“I’ll give you a bit of free information,” said the little man, with his weary eyes lighted a little. “There’s no man on the face of the earth who could make Lord Nick back down.”
Once more Joe Rix was shocked to the verge of gaping, but again he exercised a power of marvelous self control “About that,” he remarked as pointedly as before, “I got my doubts. Because there’s some things that any gent with sense will always clear away from. Maybe not one man—but say a bunch of all standin’ together.”
Donnegan leaned back in his chair and waited.
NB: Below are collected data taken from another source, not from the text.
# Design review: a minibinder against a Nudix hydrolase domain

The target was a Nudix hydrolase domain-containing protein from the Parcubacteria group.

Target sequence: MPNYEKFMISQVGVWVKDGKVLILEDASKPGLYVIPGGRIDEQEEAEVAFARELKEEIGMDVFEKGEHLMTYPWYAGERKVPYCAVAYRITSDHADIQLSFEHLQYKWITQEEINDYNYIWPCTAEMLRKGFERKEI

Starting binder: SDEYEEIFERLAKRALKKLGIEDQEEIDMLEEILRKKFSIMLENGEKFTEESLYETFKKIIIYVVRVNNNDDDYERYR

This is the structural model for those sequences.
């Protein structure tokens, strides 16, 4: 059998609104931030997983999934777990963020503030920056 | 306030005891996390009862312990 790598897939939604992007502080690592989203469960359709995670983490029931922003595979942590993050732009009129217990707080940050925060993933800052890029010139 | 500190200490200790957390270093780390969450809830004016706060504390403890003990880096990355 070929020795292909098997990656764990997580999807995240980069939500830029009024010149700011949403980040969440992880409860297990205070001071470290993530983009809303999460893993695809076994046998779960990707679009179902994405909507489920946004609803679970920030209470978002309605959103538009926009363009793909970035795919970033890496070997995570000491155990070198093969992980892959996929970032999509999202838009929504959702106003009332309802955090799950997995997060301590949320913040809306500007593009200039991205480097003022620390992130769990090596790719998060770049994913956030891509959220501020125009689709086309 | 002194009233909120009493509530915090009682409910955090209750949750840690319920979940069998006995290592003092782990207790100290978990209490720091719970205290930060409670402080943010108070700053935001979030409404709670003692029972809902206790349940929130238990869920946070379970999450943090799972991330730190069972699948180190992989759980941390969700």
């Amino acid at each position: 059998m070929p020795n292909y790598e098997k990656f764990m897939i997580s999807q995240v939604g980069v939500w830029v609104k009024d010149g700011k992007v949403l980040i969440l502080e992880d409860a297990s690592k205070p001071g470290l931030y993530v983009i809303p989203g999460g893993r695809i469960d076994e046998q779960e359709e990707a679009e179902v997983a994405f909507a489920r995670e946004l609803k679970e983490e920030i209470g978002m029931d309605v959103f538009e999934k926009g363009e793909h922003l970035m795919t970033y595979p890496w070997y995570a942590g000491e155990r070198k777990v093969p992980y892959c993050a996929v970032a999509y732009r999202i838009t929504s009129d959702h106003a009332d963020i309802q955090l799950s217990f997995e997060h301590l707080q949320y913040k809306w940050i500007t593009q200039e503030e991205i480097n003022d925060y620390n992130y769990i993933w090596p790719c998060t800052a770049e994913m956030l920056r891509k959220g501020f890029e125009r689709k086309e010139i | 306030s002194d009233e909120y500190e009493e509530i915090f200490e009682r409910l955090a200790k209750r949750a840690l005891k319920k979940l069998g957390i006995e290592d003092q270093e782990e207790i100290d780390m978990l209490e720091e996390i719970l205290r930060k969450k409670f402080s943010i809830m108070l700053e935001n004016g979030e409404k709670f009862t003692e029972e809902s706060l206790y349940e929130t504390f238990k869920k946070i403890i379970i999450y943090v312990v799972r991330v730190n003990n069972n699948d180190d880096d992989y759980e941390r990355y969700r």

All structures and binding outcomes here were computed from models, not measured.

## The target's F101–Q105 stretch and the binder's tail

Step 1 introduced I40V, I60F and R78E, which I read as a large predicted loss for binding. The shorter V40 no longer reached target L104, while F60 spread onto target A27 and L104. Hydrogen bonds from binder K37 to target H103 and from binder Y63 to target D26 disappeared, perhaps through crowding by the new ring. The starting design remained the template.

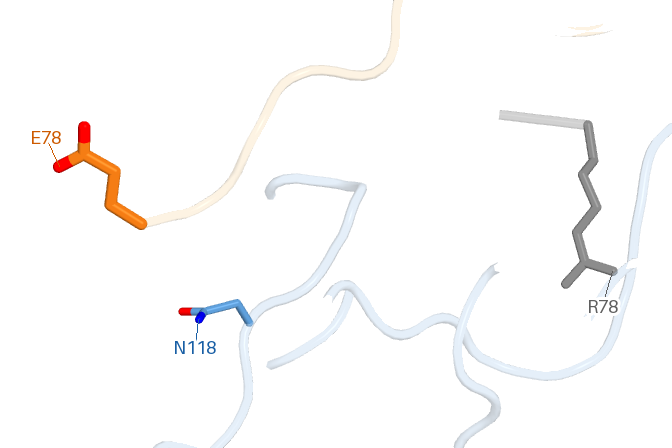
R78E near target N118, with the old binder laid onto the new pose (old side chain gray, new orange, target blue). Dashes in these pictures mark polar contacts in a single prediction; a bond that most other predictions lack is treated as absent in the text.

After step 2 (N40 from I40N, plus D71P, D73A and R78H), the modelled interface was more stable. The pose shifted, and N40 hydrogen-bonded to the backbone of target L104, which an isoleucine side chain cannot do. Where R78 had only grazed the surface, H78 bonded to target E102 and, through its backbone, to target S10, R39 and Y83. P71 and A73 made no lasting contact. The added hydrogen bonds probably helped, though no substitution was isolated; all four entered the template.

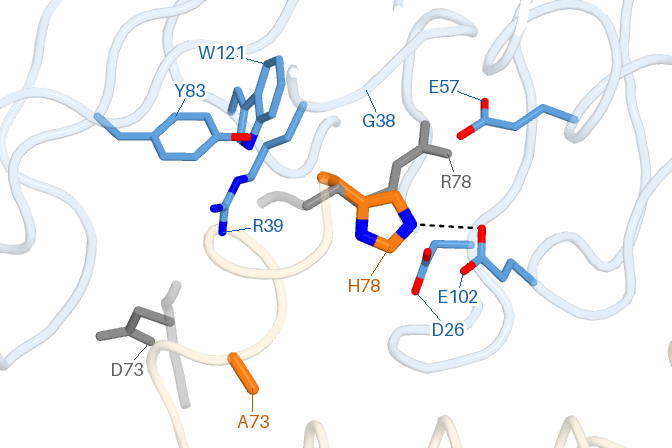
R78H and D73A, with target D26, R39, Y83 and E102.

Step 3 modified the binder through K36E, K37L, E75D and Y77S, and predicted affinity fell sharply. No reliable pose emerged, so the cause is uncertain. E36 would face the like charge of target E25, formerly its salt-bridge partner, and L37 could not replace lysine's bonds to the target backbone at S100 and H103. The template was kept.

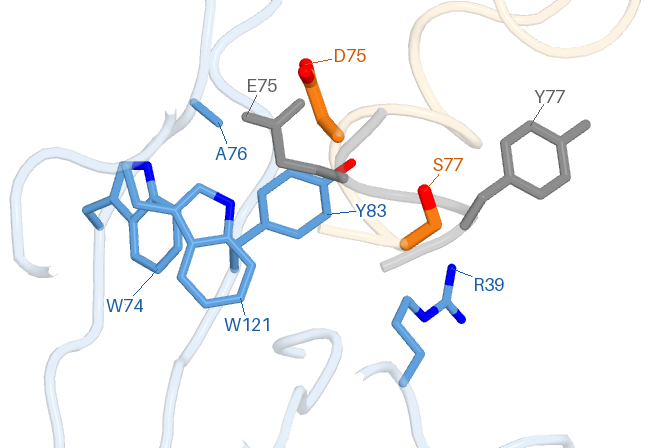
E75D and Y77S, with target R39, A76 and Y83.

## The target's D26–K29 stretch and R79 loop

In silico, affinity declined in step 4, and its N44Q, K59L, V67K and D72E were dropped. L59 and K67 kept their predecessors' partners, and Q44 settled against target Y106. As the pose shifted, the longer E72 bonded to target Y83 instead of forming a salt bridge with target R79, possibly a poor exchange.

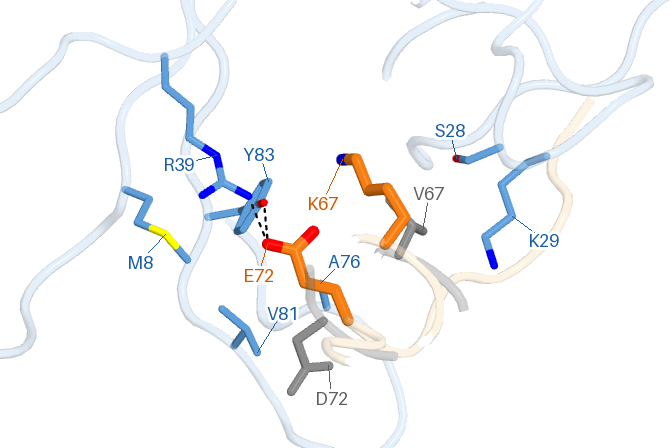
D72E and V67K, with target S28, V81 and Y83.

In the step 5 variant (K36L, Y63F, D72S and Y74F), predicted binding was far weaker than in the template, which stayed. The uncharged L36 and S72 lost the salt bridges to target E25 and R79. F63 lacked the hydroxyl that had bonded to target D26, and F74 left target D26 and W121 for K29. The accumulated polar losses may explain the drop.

Both of his hands remained drooping from the edge of the table, and the tired eyes drifted slowly across the face of Joe Rix.
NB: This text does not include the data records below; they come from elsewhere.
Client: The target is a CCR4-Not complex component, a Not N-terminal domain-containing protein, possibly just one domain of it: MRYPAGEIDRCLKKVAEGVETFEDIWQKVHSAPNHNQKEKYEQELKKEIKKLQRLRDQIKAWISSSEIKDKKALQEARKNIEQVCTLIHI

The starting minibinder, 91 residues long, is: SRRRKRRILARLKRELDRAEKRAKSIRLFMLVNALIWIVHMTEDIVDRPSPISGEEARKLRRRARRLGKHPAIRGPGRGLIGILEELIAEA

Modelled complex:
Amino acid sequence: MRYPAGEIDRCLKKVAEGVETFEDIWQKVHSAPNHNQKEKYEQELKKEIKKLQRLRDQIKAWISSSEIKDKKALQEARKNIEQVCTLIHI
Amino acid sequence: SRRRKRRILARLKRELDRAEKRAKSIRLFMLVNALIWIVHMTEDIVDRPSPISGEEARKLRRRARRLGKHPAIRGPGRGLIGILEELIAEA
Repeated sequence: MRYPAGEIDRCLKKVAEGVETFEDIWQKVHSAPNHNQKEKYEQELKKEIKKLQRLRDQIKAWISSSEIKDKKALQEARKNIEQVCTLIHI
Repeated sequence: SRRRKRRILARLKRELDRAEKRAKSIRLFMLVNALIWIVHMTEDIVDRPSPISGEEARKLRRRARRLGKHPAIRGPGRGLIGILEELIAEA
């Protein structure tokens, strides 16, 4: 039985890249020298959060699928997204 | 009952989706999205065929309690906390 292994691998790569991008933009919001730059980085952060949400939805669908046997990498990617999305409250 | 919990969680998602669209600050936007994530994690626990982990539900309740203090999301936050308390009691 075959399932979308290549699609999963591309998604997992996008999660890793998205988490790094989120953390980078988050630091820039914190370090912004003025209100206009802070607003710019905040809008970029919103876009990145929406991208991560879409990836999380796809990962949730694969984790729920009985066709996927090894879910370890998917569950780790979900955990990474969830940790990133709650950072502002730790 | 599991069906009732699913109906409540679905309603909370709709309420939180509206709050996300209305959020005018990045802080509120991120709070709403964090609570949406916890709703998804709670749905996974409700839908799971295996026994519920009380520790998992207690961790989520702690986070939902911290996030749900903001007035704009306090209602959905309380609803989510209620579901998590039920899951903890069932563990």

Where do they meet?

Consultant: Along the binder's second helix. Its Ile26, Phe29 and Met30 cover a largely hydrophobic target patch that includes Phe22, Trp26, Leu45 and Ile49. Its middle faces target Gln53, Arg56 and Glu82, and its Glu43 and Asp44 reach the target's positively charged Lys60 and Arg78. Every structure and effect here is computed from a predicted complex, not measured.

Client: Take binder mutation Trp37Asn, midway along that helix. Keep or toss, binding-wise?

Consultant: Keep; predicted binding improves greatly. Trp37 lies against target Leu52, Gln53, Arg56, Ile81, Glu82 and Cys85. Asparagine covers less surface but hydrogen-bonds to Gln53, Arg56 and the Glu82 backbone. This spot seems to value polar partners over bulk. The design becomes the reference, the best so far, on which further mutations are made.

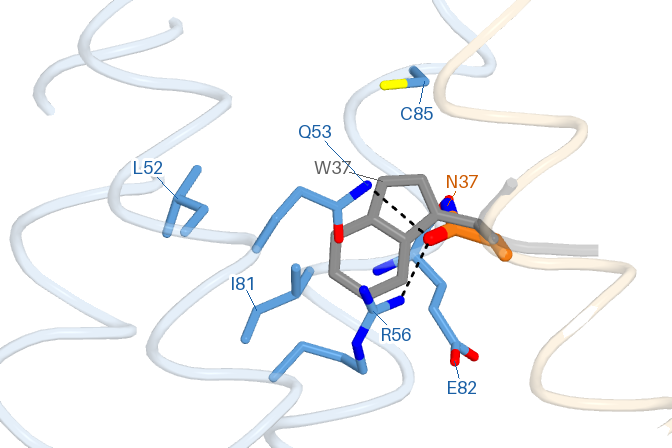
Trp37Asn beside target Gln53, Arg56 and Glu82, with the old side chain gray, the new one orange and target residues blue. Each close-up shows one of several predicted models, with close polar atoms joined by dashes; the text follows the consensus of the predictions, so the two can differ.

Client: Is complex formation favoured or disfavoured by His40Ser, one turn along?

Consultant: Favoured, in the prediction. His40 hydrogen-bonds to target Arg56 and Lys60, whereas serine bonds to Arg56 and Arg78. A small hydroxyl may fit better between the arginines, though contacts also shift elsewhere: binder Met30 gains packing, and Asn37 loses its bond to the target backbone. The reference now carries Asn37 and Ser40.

It was obviously not the aftereffects of liquor. The astonishing possibility occurred to Joe Rix that this seemed to be a man with a broken spirit and a great sorrow. He blinked that absurdity away.
“Coming to cases,” he went on, “there’s yourself, Mr. Donnegan. Now, you’re the sort of a man that don’t sidestep nobody. Too proud to do it. But even you, I guess, would step careful if there was a whole bunch agin’ you.”
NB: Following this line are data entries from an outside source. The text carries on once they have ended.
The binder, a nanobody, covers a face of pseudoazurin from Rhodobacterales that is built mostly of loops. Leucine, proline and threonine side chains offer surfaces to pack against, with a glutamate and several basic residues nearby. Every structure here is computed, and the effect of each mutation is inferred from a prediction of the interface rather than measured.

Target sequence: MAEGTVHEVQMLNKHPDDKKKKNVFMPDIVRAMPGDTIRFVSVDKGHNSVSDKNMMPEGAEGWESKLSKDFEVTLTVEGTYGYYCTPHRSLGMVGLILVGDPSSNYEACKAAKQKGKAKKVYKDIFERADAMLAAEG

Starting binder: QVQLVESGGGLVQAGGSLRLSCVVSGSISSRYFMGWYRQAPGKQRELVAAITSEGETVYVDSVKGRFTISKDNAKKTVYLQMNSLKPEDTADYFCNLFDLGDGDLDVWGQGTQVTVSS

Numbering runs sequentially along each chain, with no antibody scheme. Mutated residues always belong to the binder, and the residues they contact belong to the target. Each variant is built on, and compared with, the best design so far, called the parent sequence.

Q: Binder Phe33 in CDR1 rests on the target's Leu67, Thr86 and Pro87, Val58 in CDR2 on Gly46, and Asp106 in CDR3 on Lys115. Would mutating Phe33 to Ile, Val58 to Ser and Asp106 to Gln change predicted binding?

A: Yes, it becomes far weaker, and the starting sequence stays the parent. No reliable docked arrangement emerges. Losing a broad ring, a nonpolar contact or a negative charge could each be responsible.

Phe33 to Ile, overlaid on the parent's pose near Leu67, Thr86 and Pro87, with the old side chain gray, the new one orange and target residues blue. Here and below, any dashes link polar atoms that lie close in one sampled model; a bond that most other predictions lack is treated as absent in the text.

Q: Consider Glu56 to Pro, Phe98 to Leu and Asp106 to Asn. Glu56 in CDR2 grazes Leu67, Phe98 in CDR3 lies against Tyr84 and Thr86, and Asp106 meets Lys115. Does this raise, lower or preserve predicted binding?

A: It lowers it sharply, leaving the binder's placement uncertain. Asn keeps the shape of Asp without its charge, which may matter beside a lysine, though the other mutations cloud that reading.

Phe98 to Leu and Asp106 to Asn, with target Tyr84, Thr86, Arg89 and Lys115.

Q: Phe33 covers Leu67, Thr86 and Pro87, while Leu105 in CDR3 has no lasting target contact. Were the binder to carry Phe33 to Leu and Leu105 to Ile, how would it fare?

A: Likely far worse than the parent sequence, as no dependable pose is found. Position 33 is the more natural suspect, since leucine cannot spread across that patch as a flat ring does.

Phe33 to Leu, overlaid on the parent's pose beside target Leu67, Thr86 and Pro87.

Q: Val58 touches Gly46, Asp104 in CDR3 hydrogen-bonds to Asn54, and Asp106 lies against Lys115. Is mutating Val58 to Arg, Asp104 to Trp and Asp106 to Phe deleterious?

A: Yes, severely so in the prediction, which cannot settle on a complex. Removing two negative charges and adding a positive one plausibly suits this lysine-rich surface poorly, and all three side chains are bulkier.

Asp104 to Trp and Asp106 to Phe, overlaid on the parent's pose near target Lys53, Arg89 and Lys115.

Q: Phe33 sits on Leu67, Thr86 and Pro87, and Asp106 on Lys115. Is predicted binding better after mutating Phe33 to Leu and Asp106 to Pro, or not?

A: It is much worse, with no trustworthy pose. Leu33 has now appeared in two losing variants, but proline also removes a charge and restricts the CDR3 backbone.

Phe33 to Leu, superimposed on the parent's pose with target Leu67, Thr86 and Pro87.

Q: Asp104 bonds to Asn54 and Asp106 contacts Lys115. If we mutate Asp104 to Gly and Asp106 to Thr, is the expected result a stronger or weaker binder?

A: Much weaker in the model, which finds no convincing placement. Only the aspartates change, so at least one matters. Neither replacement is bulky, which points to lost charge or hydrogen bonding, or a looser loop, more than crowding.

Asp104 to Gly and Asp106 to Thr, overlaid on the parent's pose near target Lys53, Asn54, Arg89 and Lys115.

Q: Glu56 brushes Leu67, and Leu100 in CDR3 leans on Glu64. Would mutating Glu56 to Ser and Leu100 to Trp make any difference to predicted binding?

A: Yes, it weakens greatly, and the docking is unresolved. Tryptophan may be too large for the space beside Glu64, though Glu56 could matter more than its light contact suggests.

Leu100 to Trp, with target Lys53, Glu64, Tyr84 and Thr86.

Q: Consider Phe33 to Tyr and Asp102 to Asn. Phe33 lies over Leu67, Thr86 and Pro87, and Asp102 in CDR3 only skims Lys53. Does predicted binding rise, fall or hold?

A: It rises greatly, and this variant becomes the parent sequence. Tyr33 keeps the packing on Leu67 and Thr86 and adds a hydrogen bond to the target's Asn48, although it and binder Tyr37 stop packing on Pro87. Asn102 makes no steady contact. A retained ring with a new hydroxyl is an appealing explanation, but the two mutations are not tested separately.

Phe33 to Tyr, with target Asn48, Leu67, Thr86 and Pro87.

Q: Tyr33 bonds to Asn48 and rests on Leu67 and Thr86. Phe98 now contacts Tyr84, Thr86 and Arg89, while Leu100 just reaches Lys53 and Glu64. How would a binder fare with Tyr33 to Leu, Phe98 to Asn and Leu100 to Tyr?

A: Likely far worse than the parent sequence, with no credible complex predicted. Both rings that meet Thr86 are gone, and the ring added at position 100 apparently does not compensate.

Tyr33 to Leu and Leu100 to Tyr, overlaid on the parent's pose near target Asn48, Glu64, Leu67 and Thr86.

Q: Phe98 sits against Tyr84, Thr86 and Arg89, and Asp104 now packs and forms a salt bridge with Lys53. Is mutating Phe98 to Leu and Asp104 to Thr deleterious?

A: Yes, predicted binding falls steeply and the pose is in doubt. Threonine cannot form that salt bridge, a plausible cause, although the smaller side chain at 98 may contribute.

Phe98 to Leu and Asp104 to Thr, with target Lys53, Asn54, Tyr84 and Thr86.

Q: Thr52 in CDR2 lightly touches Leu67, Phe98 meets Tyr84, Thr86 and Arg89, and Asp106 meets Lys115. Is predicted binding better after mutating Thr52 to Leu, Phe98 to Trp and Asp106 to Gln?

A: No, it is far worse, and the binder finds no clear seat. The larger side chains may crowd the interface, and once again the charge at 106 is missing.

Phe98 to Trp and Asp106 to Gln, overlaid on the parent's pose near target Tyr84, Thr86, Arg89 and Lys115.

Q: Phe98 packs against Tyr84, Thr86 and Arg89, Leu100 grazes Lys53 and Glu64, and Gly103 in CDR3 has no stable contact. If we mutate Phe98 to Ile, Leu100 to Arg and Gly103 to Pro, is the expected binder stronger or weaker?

“No doubt,” remarked Donnegan.
“I don’t mean any ordinary bunch,” explained Joe Rix, “but a lot of hard fellows. Gents that handle their guns like they was born with a holster on the hip.”
“Fellows like Nick’s crowd,” suggested Donnegan quietly.
At this thrust the eyes of Joe narrowed a little.
“Yes,” he admitted, “I see you get my drift.”
“I think so.”
“Two hard fighters would give the best man that ever pulled a gun a lot of trouble. Eh?”
“No doubt.”
“And three men—they ain’t any question, Mr. Donnegan—would get him ready for a hole in the ground.”
“I suppose so.”
“And four men would make it no fight—jest a plain butchery.”
“Yes?”
“Now, I don’t mean that Nick’s crowd has any hard feeling about you, Mr. Donnegan.”
“I’m glad to hear that.”
“I knew you’d be. That’s why I’ve come, all friendly, to talk things over. Suppose you look at it this way—”
“Joe Rix,” broke in Donnegan, sighing, “I’m very tired. Won’t you cut this short? Tell me in ten words just how you stand.”
Joe Rix blinked once more, caught his breath, and fired his volley.
“Short talk is straight talk, mostly,” he declared. “This is what Lester and the rest of us want—the mines!”
“Ah?”
“Macon stole ’em. We got ’em back through Landis. Now we’ve got to get ’em back through the colonel himself. But we can’t get at the colonel while you’re around.”
“In short, you’re going to start out to get me? I expected it, but it’s kind of you to warn me.”
“Wait, wait, wait! Don’t rush along to conclusions. We ain’t so much in a hurry. We don’t want you out of the way. We just want you on our side.”